Doktor Strange w wieloświecie Szaleństwo pozwoliło Wandzie Maximoff (Elizabeth Olsen) przejść na pełną Szkarłatną Czarownicę, a następnie zrzuciło na nią budynek. I teraz Thor: Miłość i grzmot osiąga punkt kulminacyjny, gdy Jane Foster wznosi się do Walhalli. Ponownie, wszystkie te wątki mają ważny sens narracyjny i emocjonalny w odniesieniu do opowiadanych historii. Nadal naprawdę nie zgadzam się z faktem, że Thanos zamordował swoją córkę „z miłości”, aby uczynić go bardziej skomplikowanym/współczującym, ale robię dygresję. Jednakże, gdy faza czwarta osiąga półmetek, kobieta prowadzi Thor (Jane), Kapitan Ameryka (Peggy), Kapitan Ameryka: Zimowy Żołnierz (Natasza), Guardians of the Galaxy (Gamora) i Avengers: Czas Ultrona (Wanda) wszyscy nie żyją. Jeśli chodzi o pojawienie się w najstarszym filmie MCU, najstarszą żyjącą bohaterką jest Hope Pym Evangeline Lilly, przedstawiona w epilogu fazy drugiej Ant-Man w lipcu 2015 r. Nawet ciotka Marisy Tomei May (przedstawiona w 2017 r. Spider-Man: Homecoming) nie żyje.
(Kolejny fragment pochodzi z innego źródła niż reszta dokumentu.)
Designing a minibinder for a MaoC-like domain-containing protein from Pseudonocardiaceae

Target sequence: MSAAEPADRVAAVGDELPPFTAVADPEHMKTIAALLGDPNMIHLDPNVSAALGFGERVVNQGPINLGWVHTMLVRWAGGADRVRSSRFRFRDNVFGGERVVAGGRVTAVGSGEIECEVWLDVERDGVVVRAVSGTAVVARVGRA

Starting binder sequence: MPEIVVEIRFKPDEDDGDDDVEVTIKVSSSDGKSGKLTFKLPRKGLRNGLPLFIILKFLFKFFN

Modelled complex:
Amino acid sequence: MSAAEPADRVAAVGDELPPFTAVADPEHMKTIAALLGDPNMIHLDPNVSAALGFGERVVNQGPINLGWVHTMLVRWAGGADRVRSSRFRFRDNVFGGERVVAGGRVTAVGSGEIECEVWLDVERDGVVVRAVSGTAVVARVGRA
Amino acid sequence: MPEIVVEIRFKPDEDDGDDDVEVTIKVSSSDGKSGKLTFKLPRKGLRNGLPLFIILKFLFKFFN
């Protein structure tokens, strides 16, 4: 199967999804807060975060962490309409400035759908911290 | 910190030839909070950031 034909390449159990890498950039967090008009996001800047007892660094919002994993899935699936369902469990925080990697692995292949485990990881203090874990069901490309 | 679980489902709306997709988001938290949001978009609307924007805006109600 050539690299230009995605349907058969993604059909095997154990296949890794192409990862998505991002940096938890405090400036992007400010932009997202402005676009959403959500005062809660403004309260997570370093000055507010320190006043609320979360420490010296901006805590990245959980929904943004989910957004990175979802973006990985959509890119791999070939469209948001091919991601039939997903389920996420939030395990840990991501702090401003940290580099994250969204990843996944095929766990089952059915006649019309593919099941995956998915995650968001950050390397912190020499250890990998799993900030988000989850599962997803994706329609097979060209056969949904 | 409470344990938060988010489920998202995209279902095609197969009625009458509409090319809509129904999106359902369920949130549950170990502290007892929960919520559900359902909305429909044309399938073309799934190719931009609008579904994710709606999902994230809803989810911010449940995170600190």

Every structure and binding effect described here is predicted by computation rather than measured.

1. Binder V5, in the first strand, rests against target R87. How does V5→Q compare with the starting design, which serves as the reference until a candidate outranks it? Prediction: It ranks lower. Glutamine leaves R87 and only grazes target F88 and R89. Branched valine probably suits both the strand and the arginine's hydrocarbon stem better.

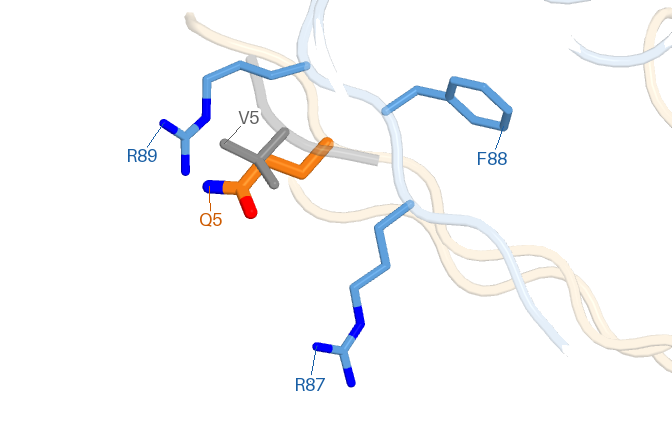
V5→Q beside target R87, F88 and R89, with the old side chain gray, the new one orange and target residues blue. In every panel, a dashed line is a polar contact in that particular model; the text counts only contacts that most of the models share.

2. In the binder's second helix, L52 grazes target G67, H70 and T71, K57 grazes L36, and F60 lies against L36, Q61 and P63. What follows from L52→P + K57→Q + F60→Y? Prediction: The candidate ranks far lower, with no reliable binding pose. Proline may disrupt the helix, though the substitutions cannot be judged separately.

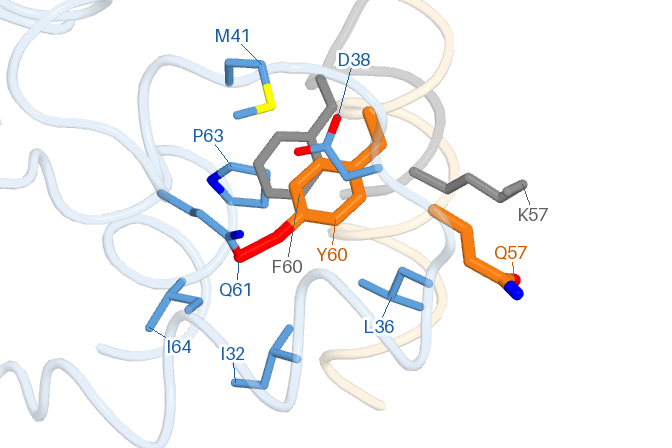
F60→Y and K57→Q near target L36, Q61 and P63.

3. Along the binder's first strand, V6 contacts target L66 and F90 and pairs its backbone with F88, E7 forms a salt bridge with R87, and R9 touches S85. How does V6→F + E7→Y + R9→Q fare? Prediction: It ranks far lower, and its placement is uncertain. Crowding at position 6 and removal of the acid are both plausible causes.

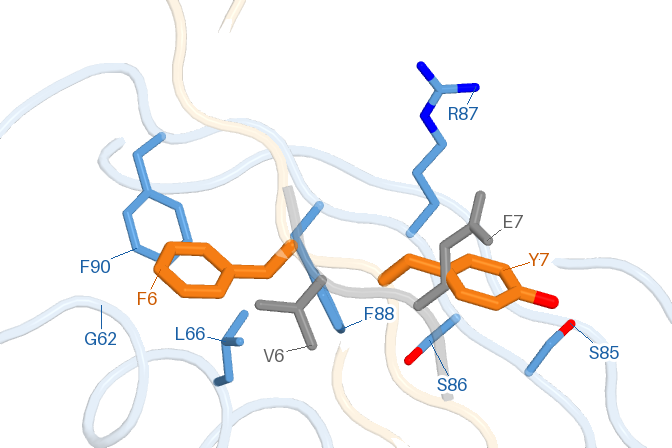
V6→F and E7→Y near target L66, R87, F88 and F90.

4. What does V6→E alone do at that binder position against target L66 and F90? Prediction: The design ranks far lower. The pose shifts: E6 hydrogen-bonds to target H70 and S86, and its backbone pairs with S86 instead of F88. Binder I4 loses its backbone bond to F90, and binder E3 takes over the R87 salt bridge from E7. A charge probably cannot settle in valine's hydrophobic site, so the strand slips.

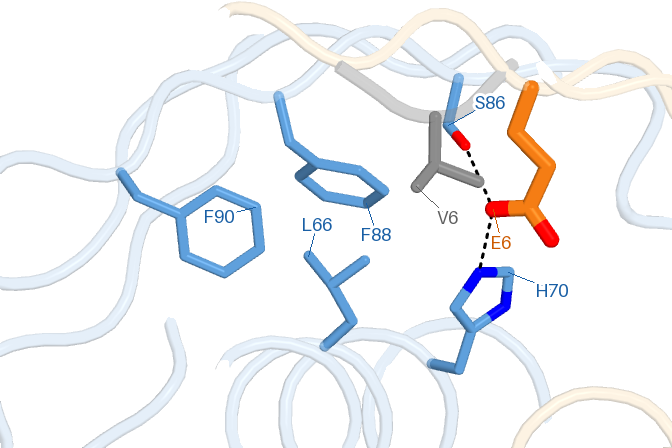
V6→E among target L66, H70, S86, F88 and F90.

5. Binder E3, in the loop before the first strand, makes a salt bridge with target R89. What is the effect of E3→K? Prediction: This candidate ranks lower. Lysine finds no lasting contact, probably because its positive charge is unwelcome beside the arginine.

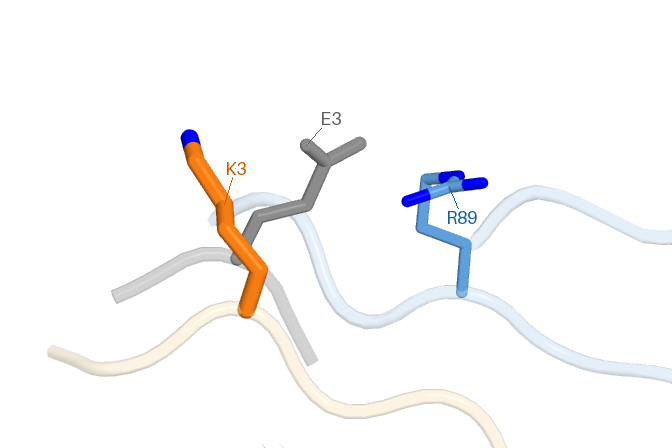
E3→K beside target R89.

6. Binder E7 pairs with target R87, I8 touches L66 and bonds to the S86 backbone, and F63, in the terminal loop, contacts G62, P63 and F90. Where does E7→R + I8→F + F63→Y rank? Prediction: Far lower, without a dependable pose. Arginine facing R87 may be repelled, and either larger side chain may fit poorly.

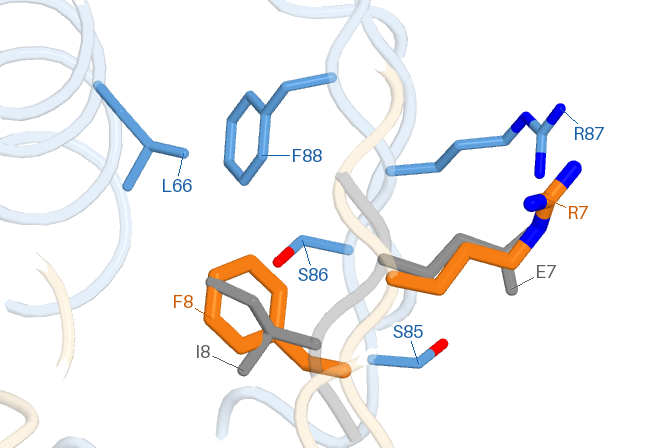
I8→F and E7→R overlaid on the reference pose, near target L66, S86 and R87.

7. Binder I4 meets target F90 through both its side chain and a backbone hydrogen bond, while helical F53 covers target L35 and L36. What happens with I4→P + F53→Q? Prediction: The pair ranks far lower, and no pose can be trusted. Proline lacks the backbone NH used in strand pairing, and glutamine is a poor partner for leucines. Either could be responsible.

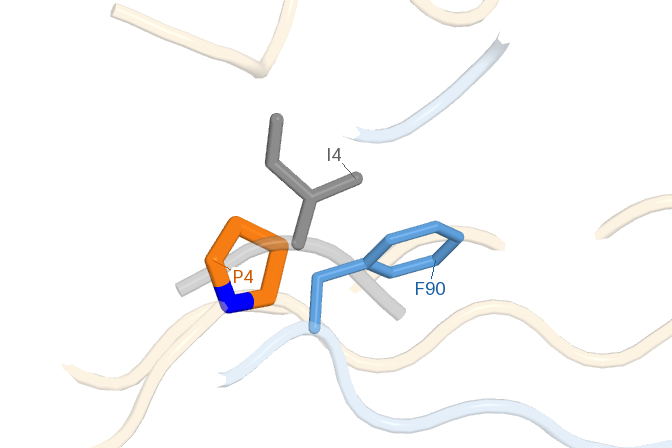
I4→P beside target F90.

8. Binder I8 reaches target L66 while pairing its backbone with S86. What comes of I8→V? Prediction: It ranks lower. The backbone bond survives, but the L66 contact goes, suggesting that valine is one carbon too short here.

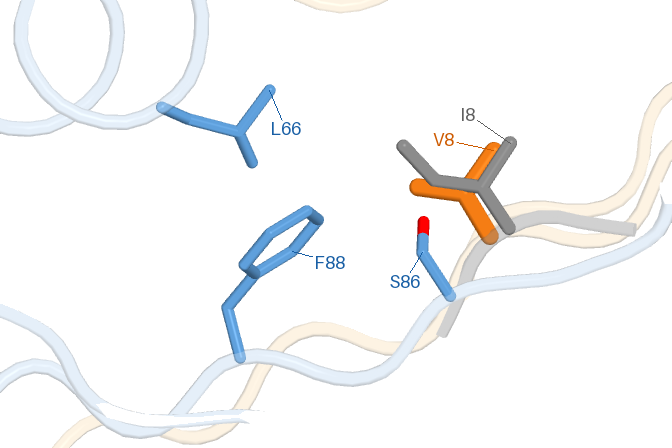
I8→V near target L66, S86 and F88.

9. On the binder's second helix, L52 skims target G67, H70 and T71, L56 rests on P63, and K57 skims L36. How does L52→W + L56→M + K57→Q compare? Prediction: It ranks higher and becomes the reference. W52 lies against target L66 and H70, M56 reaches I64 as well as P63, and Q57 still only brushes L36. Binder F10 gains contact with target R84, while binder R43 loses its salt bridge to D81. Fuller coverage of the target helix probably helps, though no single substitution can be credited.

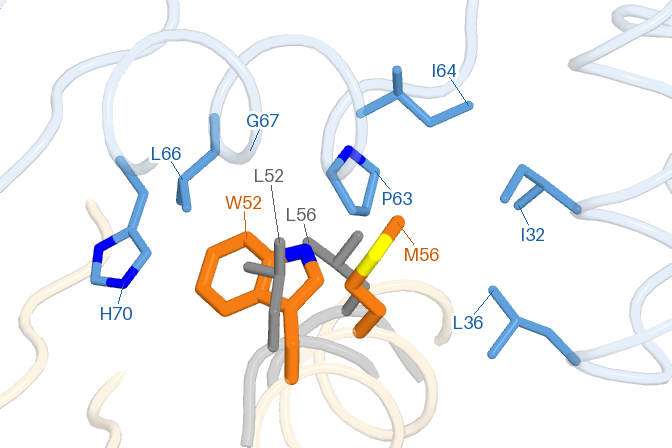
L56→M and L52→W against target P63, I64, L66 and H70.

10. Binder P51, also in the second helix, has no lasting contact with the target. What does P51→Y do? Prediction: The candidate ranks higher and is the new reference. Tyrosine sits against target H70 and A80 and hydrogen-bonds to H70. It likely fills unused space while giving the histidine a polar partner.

Carol Danvers lepiej uważaj na swój tyłek w Nii DaCosta Cuda, który rzekomo łączy Kapitan Marvel Brie Larson z Kamelą Khan Imana Vellani i Moniką Rambeau Teyonah Parris. Osa może być na wypożyczeniu Ant-Man i Osa: Quantumania. Jedynym powodem jest Czarna Pantera aktorki (Lupita Nyong'o, Danai Gurira, Letitia Wright i Angela Bassett) są (najprawdopodobniej) bezpieczne, niestety, T'Challa Chadwicka Bosemana nie pojawi się. Jak bardzo jest to dla ciebie niepokojące, prawdopodobnie w kontekście twojego emocjonalnego związku z MCU, które jest franczyzą bardziej inkluzywną i przyjazną kobietom. Marvel przynajmniej od tego czasu sprzedaje koncepcję bardziej zróżnicowanego MCU Civil War (z udziałem Sharon Carter z Emily VanCamp, która w dalszym ciągu stała się zbuntowana Sokół i Zimowy Żołnierz). Internetowy fandom MCU często bez ogródek twierdzi, że Marvel jest bezpieczniejszym domem niż jego rywale pod względem „silnych postaci kobiecych”.
W obliczu nacisków na inkluzywność bohaterki nadal są zbędne.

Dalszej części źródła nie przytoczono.